Fruto de ese acuerdo es una escritura fechada el 7 de agosto de 1781 en Cenicero por la que el maestro cantero Bernardino Ruiz de Azcárraga, llegaba a un acuerdo con los maestros albañiles José Olavarrieta, vecino de Cenicero, y Lorenzo Izquierdo, vecino de Navarrete y residente asimismo en Cenicero, por la que estos últimos se obligaban a “executar toda la albañilería, empedrados y ornos de la casa de don Clementte de Cantabrana”. Eso sí, a condición de ponerles a pie de obra el material necesario, bien fueran los ladrillos para acometer las compartimentaciones interiores y el yeso, ya que lo que estaba completamente terminado por entonces era la estructura de cantería. Ambos albañiles se responsabilizaban de comenzar los trabajos el día 17 del mes en curso sin posibilidad de interrumpirlos por ninguna circunstancia y a concluirlos para San Juan de Navidad de ese mismo año a falta de los lucidos finales, que se harían en junio de 1782 aprovechando el buen tiempo [7]. En este sentido, y de acuerdo con la declaración de maestros del oficio, el importe de las obras que aún faltaban por hacer ascendía a 29.040 reales, razón por la que se libraba exhorto dirigido a la justicia de Cenicero y el 23 de julio de 1781 se procedía a sustanciar la petición, dándose por concluida tres días después. Este nuevo planteamiento sería suficiente para atemperar de momento los exaltados ánimos de don Clemente Cantabrana Ángel, si bien un nuevo incumplimiento de los plazos de entrega por parte de Bernardino Ruiz de Azcárraga y ante la demanda interpuesta por aquél sería determinante para que su hijo Bernardino Ruiz de Azcárraga y Osa tomara las riendas de la situación y el 26 de febrero de 1782 volviera a salir de fiador y avalista en Cenicero afrontando personalmente con cargo a sus propios bienes cualquier problema económico que pudiera derivarse de dicho incumplimiento [8].

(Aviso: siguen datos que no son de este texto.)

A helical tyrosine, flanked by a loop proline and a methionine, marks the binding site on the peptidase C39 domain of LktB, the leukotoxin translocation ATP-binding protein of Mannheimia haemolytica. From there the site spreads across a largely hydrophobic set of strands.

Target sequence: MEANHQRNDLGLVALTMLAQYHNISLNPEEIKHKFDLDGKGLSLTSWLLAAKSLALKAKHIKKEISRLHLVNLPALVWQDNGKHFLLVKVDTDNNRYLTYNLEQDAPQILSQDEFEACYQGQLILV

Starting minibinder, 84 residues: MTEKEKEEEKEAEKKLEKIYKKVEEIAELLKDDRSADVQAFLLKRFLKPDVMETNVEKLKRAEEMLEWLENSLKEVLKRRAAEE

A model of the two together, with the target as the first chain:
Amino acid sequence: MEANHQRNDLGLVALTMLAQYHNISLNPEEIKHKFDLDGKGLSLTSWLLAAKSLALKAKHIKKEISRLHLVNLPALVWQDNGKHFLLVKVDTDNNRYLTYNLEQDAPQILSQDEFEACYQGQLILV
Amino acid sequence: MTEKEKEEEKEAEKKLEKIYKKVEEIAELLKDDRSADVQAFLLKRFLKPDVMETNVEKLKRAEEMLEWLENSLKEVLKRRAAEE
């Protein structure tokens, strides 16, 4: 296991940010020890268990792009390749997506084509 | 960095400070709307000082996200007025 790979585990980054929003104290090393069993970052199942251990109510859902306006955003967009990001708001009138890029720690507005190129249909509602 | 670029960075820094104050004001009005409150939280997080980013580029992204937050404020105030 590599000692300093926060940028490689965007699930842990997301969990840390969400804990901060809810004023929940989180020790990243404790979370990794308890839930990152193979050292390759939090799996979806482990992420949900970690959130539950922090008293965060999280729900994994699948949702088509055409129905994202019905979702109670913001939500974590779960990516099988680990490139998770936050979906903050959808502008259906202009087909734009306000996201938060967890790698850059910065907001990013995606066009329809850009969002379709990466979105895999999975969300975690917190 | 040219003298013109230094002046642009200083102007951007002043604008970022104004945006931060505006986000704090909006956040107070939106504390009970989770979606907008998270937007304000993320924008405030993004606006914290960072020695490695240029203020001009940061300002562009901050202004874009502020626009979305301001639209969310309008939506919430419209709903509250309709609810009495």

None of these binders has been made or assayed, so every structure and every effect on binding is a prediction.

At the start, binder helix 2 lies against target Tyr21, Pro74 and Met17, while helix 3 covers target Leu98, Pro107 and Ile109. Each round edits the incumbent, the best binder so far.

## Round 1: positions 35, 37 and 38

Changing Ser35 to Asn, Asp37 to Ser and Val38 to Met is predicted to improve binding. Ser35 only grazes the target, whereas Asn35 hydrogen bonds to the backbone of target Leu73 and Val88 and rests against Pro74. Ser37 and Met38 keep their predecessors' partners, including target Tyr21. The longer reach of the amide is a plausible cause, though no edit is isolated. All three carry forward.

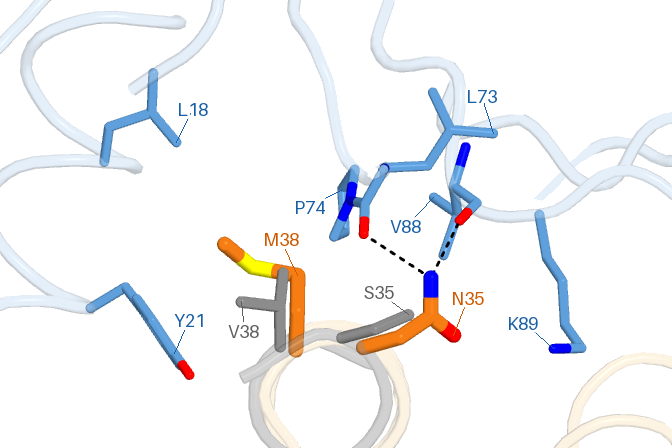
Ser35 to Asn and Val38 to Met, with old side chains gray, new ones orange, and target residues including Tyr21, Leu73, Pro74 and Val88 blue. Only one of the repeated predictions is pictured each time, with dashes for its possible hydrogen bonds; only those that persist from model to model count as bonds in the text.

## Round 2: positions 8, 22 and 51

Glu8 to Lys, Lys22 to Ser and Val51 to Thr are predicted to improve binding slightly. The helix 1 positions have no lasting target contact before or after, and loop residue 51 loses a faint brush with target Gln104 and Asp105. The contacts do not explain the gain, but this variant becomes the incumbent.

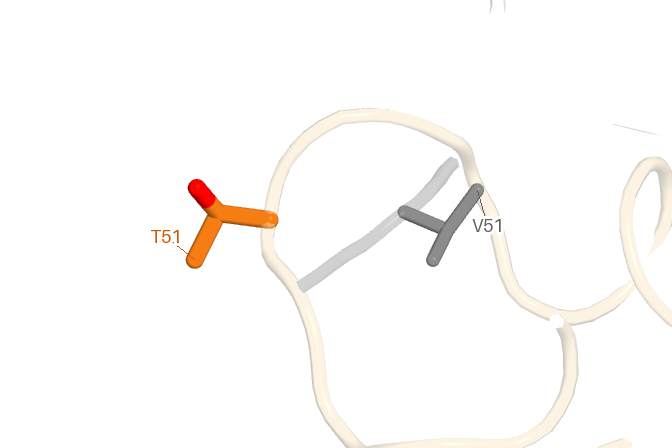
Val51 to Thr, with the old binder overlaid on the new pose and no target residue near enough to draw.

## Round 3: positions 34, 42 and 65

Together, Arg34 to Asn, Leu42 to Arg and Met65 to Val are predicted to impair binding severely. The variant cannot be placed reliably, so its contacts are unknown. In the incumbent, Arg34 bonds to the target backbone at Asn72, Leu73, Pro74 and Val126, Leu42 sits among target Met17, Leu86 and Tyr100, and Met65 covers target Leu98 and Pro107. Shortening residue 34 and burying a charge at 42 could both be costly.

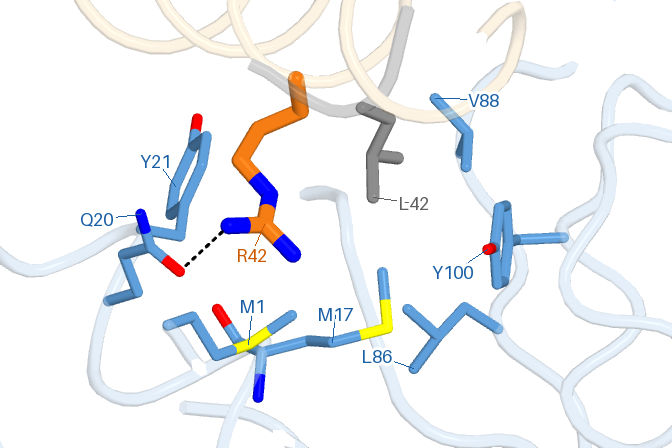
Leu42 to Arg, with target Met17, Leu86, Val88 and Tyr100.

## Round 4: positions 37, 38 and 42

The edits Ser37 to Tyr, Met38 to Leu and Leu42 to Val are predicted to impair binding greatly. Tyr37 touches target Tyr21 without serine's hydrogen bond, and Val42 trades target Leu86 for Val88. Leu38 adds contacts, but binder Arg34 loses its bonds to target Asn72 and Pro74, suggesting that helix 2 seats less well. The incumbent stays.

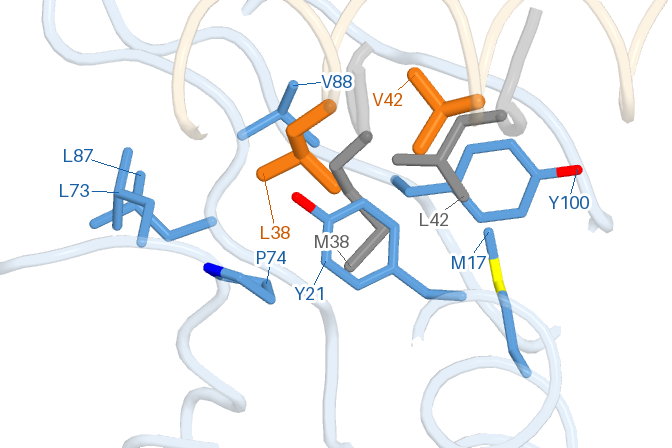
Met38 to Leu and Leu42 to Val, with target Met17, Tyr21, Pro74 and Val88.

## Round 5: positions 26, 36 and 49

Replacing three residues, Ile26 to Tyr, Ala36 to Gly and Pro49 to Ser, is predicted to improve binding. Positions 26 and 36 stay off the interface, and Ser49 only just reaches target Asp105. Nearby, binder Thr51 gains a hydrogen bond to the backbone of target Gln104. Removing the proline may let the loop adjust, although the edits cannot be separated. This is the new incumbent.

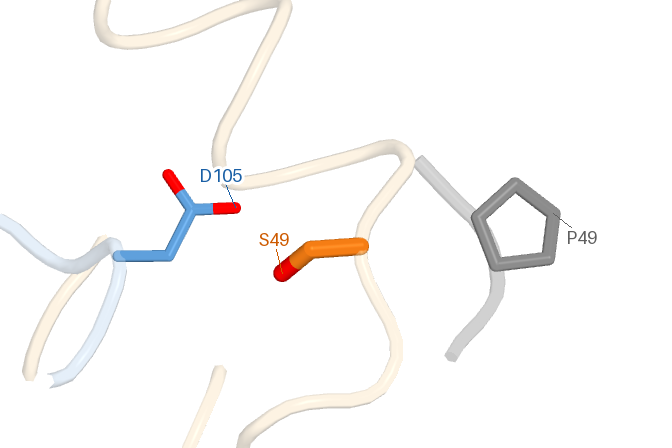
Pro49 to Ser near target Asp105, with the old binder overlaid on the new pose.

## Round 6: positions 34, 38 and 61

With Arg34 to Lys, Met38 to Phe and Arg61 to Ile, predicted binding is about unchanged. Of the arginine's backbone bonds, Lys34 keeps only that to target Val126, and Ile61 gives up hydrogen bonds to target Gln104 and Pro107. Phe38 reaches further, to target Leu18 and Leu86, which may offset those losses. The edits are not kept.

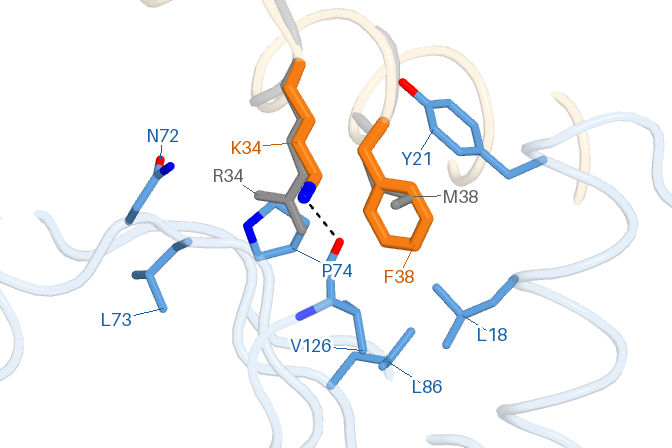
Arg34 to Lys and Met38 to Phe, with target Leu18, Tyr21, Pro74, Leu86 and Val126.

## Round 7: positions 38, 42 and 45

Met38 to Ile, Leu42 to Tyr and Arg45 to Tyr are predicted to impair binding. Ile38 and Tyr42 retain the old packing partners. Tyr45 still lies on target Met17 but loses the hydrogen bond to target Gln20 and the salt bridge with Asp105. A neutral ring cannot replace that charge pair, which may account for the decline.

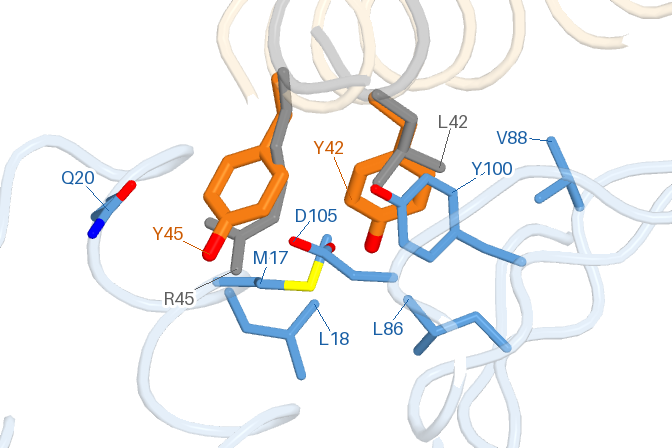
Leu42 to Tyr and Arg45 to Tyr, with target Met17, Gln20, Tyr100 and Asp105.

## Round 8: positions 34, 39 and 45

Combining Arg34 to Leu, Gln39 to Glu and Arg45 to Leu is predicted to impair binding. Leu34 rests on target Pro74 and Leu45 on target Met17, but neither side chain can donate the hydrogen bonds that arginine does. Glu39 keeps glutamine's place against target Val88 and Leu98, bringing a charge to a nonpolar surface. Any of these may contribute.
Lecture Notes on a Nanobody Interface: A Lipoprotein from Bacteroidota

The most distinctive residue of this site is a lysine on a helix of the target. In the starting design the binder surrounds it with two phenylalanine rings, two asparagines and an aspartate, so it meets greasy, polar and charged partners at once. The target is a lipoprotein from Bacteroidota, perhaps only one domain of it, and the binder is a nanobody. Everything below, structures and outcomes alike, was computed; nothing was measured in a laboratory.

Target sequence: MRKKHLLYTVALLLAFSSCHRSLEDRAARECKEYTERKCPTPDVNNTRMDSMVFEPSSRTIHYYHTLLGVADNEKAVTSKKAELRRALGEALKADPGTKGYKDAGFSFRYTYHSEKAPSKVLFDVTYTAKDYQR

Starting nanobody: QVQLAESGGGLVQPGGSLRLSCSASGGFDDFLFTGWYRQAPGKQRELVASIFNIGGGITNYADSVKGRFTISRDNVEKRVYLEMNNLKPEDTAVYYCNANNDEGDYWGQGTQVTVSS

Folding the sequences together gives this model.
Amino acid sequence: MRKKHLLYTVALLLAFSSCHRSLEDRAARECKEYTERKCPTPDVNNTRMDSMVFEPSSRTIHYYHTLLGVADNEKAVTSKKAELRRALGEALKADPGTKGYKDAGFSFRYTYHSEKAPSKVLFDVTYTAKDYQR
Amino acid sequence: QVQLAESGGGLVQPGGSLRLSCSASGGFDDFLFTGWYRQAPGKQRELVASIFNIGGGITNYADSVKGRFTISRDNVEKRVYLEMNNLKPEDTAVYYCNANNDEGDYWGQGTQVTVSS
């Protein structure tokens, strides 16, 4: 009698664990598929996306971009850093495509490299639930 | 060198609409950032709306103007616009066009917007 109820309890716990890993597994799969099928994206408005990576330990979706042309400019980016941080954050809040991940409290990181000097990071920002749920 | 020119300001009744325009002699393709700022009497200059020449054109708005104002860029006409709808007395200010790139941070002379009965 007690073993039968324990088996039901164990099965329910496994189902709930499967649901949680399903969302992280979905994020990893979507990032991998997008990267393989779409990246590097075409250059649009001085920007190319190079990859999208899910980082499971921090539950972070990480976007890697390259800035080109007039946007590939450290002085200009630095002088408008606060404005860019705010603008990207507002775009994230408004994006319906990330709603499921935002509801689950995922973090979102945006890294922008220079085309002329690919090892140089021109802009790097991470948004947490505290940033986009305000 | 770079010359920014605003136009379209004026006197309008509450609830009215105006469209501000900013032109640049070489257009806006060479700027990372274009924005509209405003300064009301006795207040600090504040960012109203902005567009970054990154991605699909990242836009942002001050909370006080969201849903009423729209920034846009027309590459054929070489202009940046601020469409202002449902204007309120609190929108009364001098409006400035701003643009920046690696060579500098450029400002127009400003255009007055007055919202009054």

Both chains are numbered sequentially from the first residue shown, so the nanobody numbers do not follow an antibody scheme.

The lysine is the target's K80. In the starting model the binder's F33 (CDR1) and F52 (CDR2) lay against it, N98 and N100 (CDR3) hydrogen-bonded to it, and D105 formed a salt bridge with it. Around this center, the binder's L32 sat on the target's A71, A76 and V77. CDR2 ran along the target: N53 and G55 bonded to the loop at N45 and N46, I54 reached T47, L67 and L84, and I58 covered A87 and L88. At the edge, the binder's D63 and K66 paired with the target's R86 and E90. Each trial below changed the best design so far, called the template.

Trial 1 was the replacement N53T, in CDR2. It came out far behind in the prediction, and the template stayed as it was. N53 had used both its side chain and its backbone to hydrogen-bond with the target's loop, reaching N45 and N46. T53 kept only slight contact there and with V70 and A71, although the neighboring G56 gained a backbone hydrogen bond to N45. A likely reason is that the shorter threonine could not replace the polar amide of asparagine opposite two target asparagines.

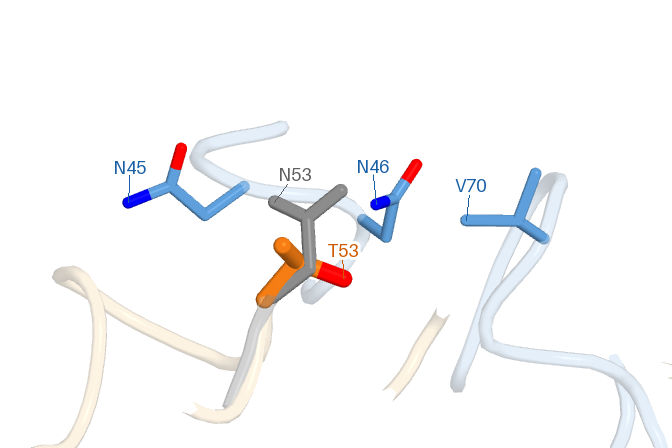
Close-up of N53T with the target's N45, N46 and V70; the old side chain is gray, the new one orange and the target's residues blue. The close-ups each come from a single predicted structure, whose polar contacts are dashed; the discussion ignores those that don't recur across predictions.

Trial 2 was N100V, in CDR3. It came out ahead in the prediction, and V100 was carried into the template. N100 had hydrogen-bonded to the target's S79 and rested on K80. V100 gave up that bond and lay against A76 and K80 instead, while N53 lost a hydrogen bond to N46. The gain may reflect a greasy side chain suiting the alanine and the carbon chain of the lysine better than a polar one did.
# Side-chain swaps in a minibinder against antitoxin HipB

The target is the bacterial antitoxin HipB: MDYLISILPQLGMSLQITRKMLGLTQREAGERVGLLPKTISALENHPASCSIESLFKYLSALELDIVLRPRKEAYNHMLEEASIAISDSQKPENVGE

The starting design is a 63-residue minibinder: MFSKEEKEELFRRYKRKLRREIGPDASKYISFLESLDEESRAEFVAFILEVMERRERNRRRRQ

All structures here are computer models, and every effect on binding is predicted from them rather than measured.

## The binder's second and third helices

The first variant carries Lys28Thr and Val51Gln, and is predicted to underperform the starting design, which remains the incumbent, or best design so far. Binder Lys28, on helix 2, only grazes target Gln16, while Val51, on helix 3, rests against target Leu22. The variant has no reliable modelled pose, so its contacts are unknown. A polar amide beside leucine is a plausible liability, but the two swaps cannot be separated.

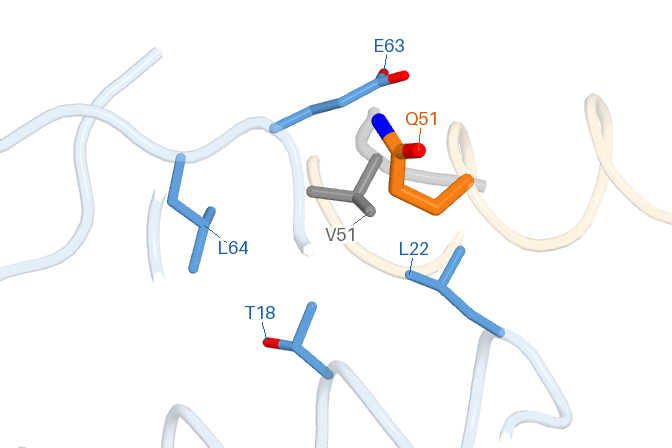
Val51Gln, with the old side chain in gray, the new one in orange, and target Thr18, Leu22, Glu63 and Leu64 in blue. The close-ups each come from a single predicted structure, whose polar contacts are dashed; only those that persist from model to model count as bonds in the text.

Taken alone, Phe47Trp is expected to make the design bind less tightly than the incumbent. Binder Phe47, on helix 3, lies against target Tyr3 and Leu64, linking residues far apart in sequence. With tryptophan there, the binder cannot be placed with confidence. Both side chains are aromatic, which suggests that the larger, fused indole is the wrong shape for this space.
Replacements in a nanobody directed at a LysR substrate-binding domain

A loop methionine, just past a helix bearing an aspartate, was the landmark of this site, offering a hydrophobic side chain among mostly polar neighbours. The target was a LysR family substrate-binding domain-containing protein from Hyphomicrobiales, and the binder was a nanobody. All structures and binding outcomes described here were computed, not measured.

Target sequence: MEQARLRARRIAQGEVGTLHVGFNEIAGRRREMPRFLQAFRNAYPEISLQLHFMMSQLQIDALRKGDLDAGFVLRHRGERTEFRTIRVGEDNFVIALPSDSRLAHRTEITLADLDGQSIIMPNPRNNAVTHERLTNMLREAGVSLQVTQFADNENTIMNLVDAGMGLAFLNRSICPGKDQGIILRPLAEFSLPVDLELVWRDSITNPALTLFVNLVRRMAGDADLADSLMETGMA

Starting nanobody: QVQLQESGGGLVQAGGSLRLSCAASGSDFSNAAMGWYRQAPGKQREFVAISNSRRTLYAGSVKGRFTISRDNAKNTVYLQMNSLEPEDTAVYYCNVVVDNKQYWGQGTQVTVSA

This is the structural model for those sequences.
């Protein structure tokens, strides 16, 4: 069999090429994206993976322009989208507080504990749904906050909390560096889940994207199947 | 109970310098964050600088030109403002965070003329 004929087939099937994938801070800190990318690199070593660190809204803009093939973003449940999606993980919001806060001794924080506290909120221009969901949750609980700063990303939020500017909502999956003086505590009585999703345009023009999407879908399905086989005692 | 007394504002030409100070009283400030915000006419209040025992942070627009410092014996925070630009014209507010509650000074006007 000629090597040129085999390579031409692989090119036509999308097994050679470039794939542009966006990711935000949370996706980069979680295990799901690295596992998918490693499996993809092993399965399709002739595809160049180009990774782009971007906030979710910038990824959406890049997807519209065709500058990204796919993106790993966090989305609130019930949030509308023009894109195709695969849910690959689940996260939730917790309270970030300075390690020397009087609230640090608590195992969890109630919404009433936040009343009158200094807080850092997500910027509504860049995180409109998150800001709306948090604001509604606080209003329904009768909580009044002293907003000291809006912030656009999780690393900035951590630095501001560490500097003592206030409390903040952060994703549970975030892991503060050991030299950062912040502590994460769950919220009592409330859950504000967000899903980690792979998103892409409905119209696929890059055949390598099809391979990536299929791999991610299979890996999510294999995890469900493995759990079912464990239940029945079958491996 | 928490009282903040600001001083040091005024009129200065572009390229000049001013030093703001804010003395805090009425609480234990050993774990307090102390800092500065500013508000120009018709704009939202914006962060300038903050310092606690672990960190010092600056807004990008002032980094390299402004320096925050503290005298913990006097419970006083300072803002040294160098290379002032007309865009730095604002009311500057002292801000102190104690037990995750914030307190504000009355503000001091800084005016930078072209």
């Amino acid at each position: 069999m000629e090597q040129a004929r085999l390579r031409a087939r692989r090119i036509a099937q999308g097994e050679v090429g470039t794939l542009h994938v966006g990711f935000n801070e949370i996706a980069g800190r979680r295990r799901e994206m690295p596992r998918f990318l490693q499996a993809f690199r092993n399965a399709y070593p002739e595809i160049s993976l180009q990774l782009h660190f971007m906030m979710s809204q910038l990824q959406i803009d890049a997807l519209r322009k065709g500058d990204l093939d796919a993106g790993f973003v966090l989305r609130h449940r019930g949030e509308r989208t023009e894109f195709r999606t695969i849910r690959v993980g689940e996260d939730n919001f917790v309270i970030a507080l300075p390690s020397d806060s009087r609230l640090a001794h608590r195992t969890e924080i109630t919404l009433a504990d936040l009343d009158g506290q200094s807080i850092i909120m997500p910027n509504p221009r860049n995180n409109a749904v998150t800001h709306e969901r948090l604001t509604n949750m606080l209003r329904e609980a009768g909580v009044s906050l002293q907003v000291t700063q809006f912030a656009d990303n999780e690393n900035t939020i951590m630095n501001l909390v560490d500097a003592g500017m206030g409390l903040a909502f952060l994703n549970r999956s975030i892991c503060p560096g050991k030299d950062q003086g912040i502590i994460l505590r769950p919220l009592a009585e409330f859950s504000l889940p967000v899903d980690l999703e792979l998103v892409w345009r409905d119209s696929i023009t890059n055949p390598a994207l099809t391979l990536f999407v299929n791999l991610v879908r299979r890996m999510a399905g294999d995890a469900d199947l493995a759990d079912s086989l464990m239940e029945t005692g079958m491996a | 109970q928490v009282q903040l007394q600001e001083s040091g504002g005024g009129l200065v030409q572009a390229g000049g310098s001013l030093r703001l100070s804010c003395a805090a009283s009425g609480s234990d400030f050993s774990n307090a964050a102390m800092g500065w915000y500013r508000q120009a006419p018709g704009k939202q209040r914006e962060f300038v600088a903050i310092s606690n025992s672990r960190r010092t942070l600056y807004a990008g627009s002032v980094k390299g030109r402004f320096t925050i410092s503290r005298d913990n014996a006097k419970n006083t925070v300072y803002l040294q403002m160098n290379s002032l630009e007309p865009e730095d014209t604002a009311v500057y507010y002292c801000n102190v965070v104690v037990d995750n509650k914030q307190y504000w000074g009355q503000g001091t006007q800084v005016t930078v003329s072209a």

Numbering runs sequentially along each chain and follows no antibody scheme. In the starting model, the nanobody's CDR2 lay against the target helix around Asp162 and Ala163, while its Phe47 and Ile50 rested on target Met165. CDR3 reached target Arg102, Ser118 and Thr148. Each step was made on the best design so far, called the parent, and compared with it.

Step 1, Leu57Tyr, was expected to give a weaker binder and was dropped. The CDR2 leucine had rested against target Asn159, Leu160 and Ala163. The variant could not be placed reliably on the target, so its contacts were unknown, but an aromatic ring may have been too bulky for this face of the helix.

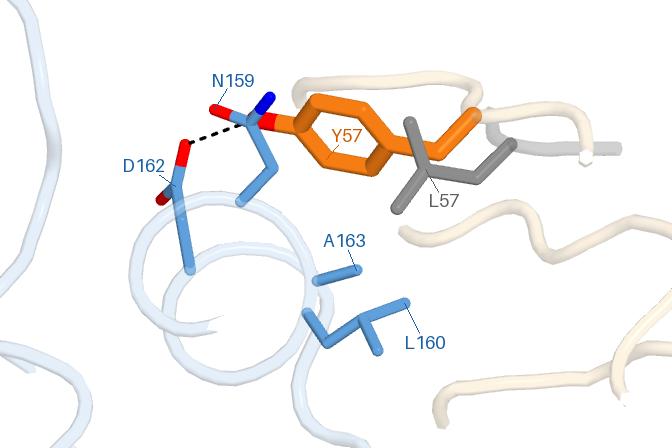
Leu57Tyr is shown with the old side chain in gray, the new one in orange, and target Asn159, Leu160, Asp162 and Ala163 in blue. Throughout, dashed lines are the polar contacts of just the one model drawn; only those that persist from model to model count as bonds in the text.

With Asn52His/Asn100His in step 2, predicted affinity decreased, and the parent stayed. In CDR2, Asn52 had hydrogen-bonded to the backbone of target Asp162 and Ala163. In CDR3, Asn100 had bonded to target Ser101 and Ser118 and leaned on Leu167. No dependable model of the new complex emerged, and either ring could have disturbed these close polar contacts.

Justo al día siguiente Bernardino Ruiz de Azcárraga daba poder a su hijo del mismo nombre en Cenicero para comparecer ante los tribunales de Ezcaray y afrontar la causa que había promovido contra él don Clemente Cantabrana y Ángel “sobre imputtarle a el ottogantte no haver cumplido con la obligazión que tenía contraída en razón de la conclusión de vna casa” y solicitar el amparo correspondiente [9]. El asunto era tan grave que la única salida que quedaba a Bernardino Ruiz de Azcárraga a partir de esos instantes era apelar a su condición de hidalgo originario de Vizcaya con la única intención de declarar nula por defectos de forma cualquier resolución en su contra. Por esa razón el 8 de mayo de 1782 hacía constar en Cenicero “el privilegio que asistte al otorgantte para no poder ser demandado civil ni criminalmentte que no sea antte señor Juez maior de Vizcaya que reside en la Rreal Chanzillería de Valladolid en virtud y a consequenzia de lo prevenido y mandado en la rreal provisión declinatoria que se expidió en su favor como vizcaino originario en quinze de marzo de el año pasado de mil settezientos y cinquentta y nuebe no ha querido de ningún modo la referida Justicia inivirse del conocimiento de la precittada causa, por lo que se ha echo acrehedora a que se le impongan las graves multas y apercivimientos que conforme a leyes rreales y fueros de vizcainía corresponda”.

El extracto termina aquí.